According to Yadav, IAI's Elta Systems will provide the radar and Israel's Rafael will produce the interceptor missiles in association with many Indian private and state-owned companies such as the Tata Power SED, Larsen & Toubro and state-owned Bharat Electronics and Bharat Dynamics, among many others.

"The systems will be manufactured in India and would have an 80 percent indigenous content," Yadav said.

There is no official word on the workshare agreement, however, as the Indian defense ministry has declined comment on the matter.

In 2008, an attempt to acquire MRSAMs from the global market failed because none of the bidders met the technology transfer requirements.
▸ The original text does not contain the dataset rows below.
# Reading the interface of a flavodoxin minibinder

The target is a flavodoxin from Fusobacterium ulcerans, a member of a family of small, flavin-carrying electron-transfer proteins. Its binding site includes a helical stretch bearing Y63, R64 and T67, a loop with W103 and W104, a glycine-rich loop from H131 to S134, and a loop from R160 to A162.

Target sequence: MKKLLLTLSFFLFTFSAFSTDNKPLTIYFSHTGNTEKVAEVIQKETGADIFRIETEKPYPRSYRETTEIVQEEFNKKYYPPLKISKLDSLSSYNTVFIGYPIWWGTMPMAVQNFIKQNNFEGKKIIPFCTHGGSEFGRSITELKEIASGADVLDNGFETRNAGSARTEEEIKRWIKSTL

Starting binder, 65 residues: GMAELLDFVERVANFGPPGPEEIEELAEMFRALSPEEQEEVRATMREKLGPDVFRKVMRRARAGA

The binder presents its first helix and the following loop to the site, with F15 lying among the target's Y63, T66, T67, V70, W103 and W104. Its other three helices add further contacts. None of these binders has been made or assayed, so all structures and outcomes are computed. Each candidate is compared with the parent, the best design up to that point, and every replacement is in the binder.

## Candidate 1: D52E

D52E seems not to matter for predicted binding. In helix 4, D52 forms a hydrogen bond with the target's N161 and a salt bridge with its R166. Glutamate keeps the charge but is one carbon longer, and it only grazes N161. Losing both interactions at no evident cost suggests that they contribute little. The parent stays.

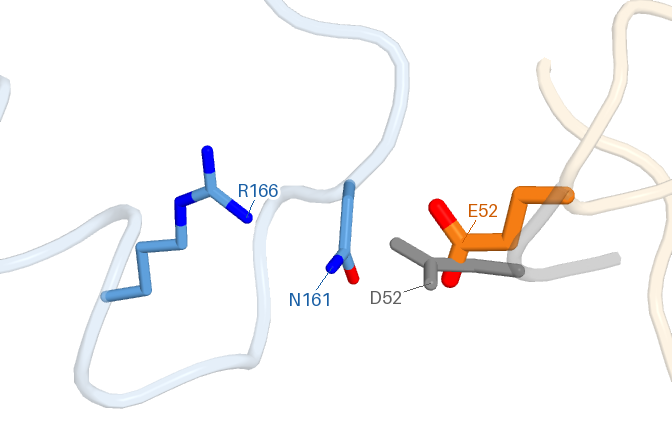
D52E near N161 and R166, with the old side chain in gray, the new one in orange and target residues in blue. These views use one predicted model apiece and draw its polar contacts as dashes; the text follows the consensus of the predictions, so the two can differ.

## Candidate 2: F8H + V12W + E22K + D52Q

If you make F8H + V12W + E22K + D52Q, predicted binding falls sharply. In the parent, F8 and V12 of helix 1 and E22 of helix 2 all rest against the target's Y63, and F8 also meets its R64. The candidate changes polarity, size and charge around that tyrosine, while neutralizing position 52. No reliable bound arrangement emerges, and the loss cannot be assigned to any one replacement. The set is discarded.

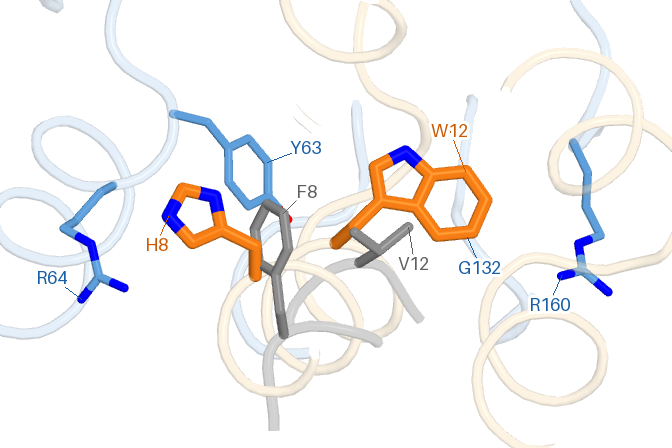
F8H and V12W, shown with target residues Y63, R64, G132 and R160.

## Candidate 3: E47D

At the time, tenders were sent to Rafael of Israel, MBDA of France, Raytheon of the United States, Rheinmetall Defence of Germany, and KBP Tula of Russia.

The army variant of the MRSAM will be in addition to the Indo-Israeli MRSAM variants cleared in 2009 for the Indian air force and the Indian navy.

IAI and DRDO have already conducted three flight tests of the MRSAM weapon system to validate all missile components. "The missile successfully intercepted a moving aerial target in all the three tests, and the system is due for induction this year," the MoD official said.

The naval variant of the MRSAM, called Long Range Surface to Air Missile (LR-SAM), has carried out trials and the weapon is considered to be proven. "The deliveries (of LR-SAM) have already been started," MoD official added.

Vivek Raghuvanshi is the India correspondent for Defense News.